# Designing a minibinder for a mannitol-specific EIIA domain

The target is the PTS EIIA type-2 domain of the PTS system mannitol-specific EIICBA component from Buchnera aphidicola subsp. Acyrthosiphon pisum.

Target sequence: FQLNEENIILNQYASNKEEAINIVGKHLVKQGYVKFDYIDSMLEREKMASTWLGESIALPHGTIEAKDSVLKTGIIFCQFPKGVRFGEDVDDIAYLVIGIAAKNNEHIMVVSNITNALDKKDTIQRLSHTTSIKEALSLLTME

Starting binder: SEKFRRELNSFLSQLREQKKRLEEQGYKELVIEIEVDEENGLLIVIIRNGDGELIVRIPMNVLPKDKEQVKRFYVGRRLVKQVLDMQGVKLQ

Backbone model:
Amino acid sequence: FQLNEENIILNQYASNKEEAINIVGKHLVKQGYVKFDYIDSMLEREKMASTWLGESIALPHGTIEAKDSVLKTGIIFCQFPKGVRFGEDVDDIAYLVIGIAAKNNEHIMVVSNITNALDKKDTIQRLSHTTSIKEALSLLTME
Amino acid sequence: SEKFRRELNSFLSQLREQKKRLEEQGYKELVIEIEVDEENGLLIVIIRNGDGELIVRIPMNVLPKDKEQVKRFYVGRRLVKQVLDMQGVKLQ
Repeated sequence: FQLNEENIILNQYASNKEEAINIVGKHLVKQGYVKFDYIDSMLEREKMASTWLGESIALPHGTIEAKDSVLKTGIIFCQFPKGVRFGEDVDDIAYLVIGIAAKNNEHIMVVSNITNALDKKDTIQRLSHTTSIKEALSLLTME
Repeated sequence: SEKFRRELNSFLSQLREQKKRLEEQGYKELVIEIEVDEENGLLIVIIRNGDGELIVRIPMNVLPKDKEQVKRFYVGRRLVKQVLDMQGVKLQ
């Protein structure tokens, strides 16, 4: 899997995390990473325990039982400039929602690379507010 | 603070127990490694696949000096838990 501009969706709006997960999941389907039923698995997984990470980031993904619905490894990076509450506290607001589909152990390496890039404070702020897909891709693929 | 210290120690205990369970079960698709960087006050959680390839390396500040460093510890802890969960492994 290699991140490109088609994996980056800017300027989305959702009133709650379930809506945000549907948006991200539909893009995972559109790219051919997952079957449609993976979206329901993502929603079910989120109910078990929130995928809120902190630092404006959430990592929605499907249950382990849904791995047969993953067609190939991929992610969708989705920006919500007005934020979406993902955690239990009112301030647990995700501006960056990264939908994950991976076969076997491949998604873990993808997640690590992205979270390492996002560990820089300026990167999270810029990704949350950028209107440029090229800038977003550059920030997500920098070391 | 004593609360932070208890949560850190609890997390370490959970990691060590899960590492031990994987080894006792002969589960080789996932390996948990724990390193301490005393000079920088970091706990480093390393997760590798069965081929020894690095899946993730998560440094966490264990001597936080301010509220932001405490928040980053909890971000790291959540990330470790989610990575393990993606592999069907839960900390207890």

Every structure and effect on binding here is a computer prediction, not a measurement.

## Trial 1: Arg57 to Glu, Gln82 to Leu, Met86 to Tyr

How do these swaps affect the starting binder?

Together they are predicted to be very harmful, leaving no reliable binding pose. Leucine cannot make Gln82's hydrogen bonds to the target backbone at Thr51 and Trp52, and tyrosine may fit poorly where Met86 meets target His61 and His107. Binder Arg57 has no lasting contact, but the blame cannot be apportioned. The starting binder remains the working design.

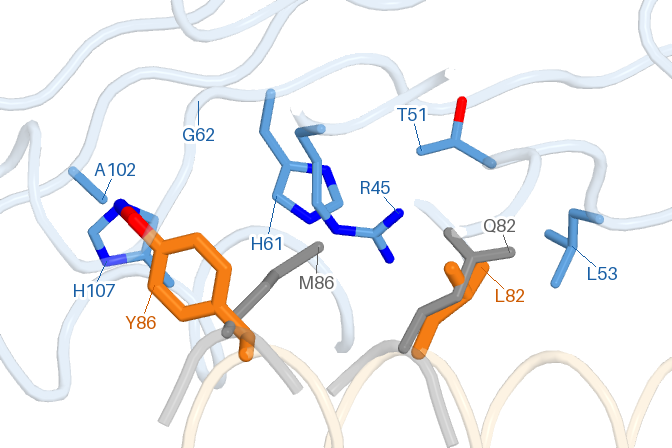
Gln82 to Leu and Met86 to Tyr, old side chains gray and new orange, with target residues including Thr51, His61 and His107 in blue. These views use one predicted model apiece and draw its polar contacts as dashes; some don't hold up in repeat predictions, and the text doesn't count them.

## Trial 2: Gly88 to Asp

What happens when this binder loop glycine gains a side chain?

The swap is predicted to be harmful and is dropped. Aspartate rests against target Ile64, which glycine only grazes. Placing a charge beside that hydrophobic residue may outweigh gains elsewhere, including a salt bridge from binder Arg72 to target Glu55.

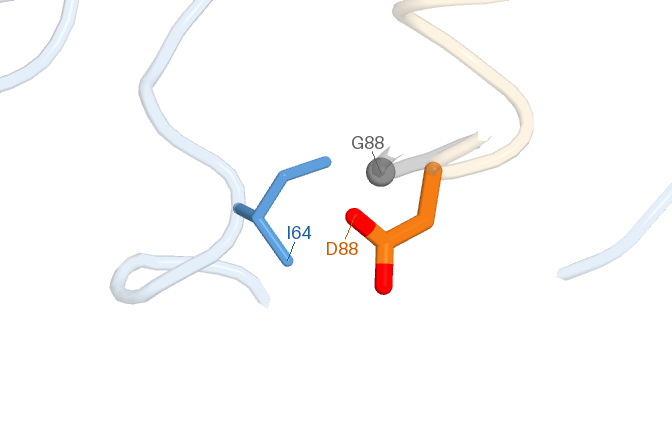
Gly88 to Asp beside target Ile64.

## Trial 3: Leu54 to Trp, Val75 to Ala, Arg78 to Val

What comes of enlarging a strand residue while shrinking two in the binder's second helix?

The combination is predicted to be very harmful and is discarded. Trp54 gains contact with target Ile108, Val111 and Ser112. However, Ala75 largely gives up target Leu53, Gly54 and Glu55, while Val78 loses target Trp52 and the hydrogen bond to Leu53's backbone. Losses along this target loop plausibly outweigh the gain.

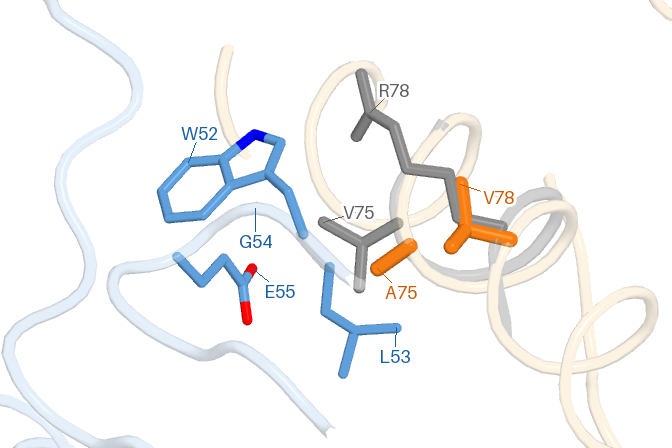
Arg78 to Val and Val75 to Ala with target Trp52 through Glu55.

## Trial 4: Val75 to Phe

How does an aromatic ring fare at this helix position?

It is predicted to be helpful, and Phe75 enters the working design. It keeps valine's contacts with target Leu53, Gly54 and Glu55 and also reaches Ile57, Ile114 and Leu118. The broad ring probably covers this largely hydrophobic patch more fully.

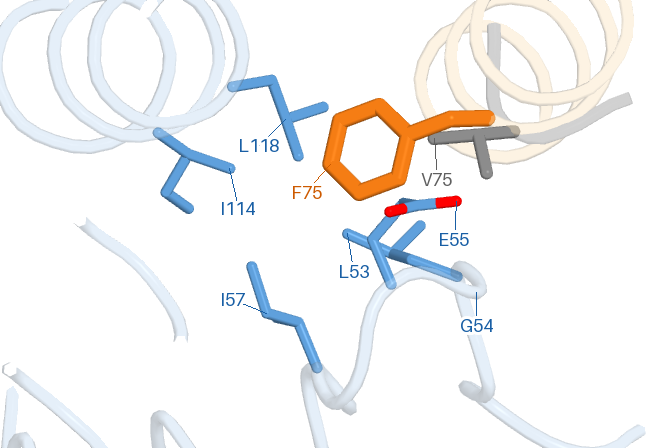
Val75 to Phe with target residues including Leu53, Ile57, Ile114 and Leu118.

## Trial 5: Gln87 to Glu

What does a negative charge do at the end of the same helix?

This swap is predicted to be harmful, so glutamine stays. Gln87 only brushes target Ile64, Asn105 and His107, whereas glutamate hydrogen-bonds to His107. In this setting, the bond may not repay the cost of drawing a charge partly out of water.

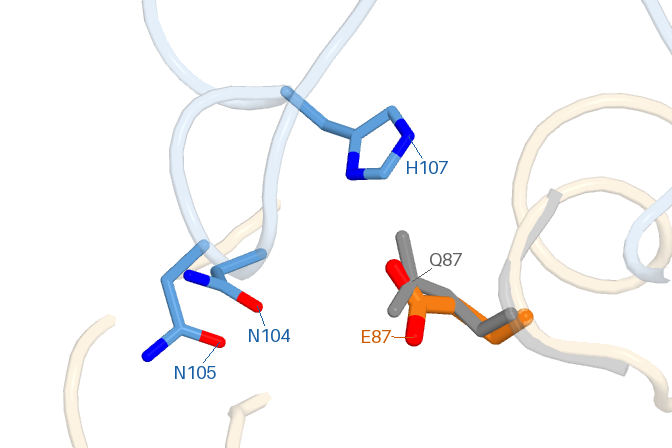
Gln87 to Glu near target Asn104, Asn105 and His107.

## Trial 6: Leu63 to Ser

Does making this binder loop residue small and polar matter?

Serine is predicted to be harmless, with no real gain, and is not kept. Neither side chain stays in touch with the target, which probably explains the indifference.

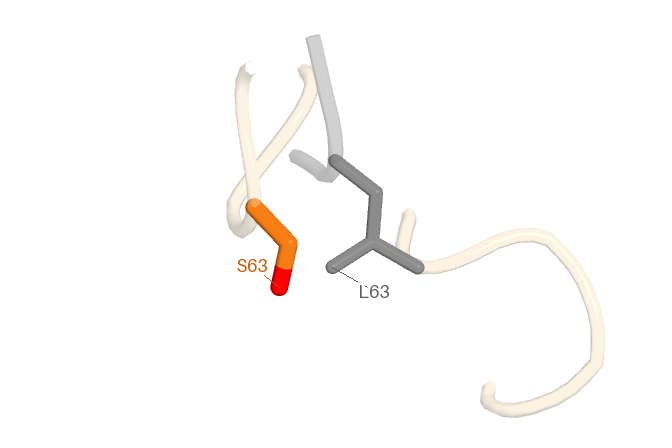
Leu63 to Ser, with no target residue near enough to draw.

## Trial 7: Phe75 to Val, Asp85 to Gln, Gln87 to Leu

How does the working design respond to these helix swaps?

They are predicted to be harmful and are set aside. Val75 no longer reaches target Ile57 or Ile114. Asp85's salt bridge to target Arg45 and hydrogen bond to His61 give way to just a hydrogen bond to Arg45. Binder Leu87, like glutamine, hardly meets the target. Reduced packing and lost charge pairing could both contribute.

▸ **Task brief**
Only the lines of the listing above from the one with "## Trial 2: Gly88 to Asp" through the one with "What comes of" should be output, exactly, with both ends kept and pictures left out.

▸ **Solution for this problem**
## Trial 2: Gly88 to Asp

What happens when this binder loop glycine gains a side chain?

The swap is predicted to be harmful and is dropped. Aspartate rests against target Ile64, which glycine only grazes. Placing a charge beside that hydrophobic residue may outweigh gains elsewhere, including a salt bridge from binder Arg72 to target Glu55.

Gly88 to Asp beside target Ile64.

## Trial 3: Leu54 to Trp, Val75 to Ala, Arg78 to Val

What comes of enlarging a strand residue while shrinking two in the binder's second helix?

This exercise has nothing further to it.